Given the above, I have proposed that the Boulder Transportation Advisory Board support the following. Admittedly, they are largely long-term tactics, but after 100 years of using counterproductive approaches, it should not surprise us that there are few if any quick fixes.

  1. The City should ramp up its program to redesign streets. Lane repurposing should remain in the city toolbox for roads that contain a large number of travel lanes. Major roads should be Complete Streets. Local and collector neighborhood streets – which today are excessively wide and unsafe on a large percentage of streets — should be incrementally redesigned to be slow streets, shared streets, and give-way streets. road diet before and afterOn-street parking should be employed much more often (and retained where it already exists), and existing one-way streets should be converted back to two-way operation (one-way streets are exceptionally dangerous and inconvenient for bicyclists – not to mention their toxicity to retail and residences).
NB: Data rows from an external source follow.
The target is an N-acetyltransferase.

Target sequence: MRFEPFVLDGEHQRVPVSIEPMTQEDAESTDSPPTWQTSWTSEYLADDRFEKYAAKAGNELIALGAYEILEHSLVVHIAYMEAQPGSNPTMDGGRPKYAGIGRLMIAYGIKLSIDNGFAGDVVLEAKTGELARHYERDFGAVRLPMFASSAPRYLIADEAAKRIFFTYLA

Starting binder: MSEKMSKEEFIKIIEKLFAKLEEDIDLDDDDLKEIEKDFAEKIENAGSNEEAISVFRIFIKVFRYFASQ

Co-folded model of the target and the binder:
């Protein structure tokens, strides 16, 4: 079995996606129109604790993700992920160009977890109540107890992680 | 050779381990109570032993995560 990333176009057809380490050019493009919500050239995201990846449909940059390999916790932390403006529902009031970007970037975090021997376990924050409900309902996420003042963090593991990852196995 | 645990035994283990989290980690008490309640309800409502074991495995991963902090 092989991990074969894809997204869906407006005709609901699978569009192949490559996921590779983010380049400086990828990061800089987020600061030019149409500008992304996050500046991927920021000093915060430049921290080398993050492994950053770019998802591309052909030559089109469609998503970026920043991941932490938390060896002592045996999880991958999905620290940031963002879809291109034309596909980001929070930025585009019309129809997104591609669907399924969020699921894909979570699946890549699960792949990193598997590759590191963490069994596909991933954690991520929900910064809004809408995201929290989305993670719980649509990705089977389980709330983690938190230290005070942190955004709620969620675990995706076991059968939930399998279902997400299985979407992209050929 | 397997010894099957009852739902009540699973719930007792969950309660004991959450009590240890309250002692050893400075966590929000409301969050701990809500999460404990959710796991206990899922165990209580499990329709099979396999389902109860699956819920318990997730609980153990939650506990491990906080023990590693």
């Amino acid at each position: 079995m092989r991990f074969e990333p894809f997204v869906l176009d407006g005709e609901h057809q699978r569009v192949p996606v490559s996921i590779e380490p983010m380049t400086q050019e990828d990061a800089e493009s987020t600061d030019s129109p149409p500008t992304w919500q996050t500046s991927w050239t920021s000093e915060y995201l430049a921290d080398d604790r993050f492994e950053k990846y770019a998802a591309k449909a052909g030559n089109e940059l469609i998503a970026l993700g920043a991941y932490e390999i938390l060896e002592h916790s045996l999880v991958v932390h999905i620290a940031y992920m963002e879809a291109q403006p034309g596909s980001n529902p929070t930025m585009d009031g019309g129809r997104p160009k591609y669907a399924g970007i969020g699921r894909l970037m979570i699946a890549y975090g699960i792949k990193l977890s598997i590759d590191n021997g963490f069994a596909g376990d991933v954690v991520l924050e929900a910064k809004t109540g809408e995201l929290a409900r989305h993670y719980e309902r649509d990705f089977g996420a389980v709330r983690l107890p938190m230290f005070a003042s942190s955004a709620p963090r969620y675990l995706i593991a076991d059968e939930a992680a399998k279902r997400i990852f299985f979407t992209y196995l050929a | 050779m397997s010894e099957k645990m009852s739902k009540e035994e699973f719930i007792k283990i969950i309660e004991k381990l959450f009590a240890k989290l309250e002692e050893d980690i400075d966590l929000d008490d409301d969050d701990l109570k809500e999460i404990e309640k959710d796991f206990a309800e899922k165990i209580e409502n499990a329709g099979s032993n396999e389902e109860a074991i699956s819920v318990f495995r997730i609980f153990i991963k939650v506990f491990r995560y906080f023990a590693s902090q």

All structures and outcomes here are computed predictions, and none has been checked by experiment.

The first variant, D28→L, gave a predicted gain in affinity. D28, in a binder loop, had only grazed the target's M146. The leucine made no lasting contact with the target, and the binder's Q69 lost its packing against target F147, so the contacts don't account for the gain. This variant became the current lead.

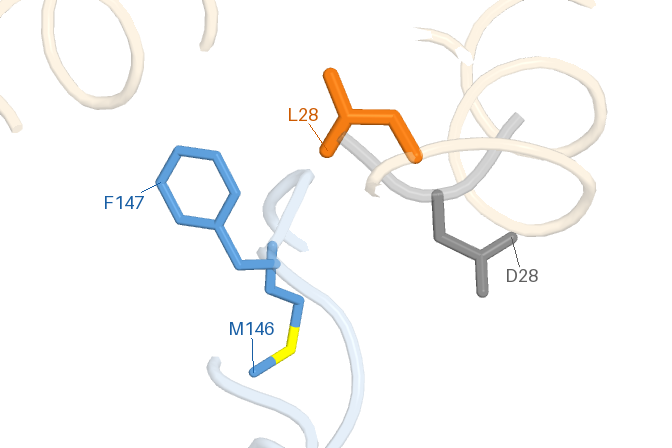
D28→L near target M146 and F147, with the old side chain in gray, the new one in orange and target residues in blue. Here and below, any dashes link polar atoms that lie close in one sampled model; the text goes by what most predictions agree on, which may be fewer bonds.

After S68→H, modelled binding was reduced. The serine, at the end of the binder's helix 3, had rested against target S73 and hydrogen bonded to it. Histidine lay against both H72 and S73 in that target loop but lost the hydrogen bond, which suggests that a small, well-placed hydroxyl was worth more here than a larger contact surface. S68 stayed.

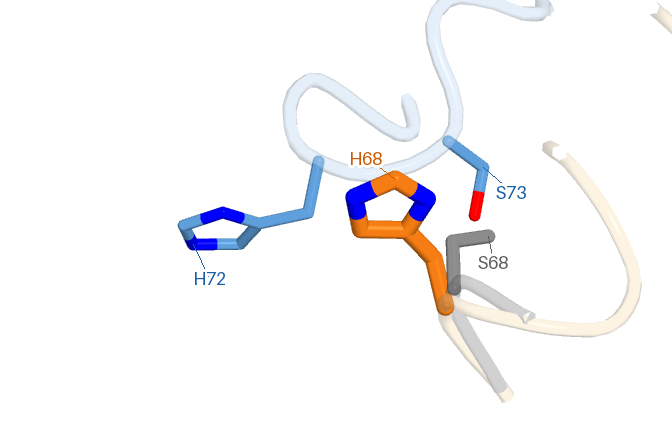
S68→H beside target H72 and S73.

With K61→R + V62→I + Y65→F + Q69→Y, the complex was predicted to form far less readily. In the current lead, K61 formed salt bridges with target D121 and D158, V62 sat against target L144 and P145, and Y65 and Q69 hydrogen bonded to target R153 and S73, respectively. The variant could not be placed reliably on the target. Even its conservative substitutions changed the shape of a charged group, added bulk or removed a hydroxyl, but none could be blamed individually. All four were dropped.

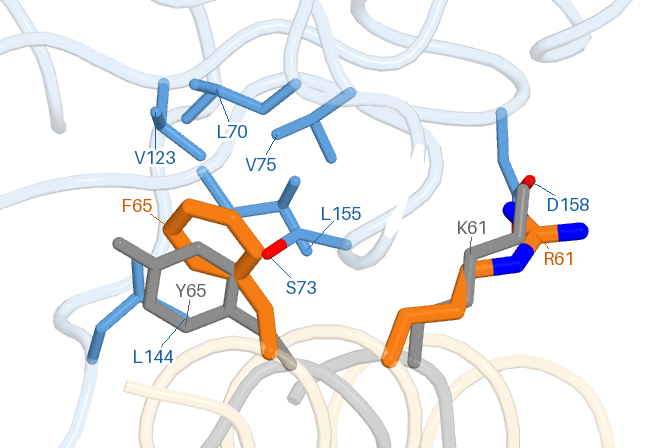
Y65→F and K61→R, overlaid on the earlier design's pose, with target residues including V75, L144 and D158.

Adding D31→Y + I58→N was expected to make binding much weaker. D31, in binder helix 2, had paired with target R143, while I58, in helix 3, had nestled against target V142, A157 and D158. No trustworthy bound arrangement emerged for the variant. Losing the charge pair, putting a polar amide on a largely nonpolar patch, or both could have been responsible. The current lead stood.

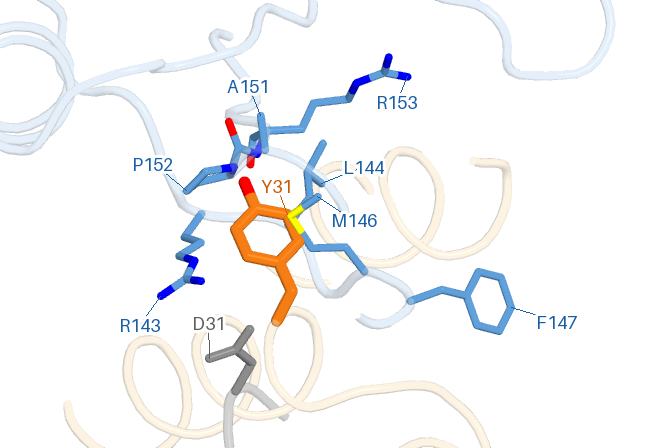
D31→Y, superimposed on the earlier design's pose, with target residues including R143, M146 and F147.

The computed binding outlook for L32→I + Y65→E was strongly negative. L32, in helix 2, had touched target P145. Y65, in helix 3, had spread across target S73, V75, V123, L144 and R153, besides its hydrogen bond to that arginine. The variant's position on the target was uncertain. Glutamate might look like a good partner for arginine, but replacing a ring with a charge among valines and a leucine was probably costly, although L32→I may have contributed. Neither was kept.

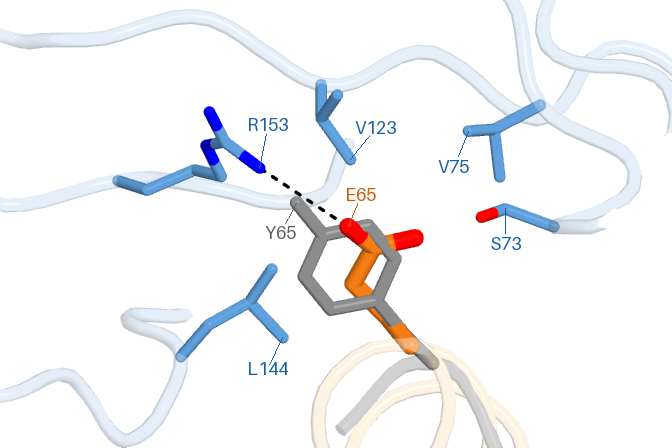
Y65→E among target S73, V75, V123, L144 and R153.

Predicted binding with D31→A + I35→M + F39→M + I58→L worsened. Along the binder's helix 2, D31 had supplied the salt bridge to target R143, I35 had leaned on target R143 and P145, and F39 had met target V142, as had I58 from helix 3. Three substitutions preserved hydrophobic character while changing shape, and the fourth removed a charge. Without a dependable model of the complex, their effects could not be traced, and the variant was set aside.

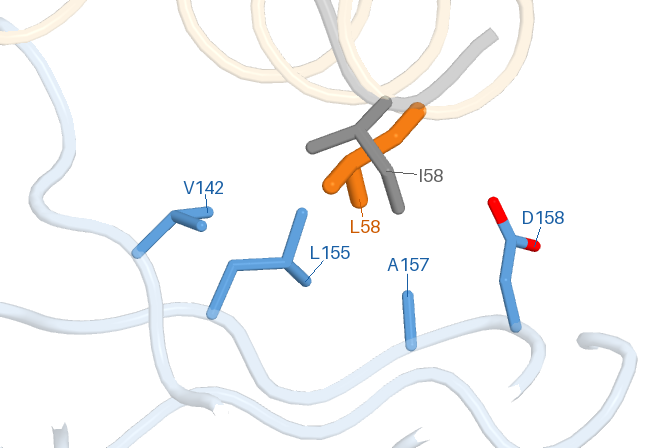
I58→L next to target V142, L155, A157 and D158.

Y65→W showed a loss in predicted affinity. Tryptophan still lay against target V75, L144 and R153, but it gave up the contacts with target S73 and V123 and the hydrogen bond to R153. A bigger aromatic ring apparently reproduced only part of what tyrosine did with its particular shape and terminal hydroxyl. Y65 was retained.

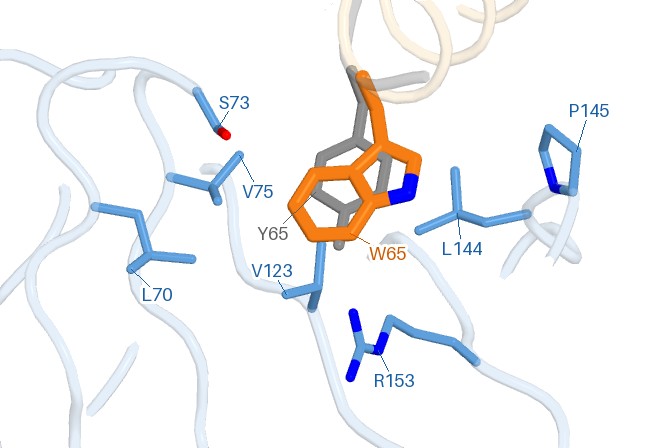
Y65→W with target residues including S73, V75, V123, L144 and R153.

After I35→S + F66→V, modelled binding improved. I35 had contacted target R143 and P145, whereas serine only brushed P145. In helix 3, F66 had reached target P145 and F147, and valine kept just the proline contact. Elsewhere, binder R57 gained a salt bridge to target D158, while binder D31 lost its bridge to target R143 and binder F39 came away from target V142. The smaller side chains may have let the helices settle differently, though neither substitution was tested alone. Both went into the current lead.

Lane widths and turning radii at intersections need to be incrementally reduced as well.
  1. The City should restore funding or find new funding to finance a ramped up street redesign program to create low-design-speed streets.
  1. The City should ratchet down the use of the “Five Warnings”: warning signage, warning lights, warning paint, warning education, and warning law enforcement. These tools have been over-used to the point of being a distracting, counterproductive tactic that reduces safety.
  1. To take advantage of the powerful safety benefits of Safety in Numbers, the City should redouble efforts to significantly grow the number of bicyclists and pedestrians and transit users. Tactics can include pricing, Eco-Pass provision, compact development, and parking reform, for example.
  1. The City should incrementally strive to increase street connectivity. By having more connected streets, bicyclists and pedestrians can better avoid using more dangerous major streets.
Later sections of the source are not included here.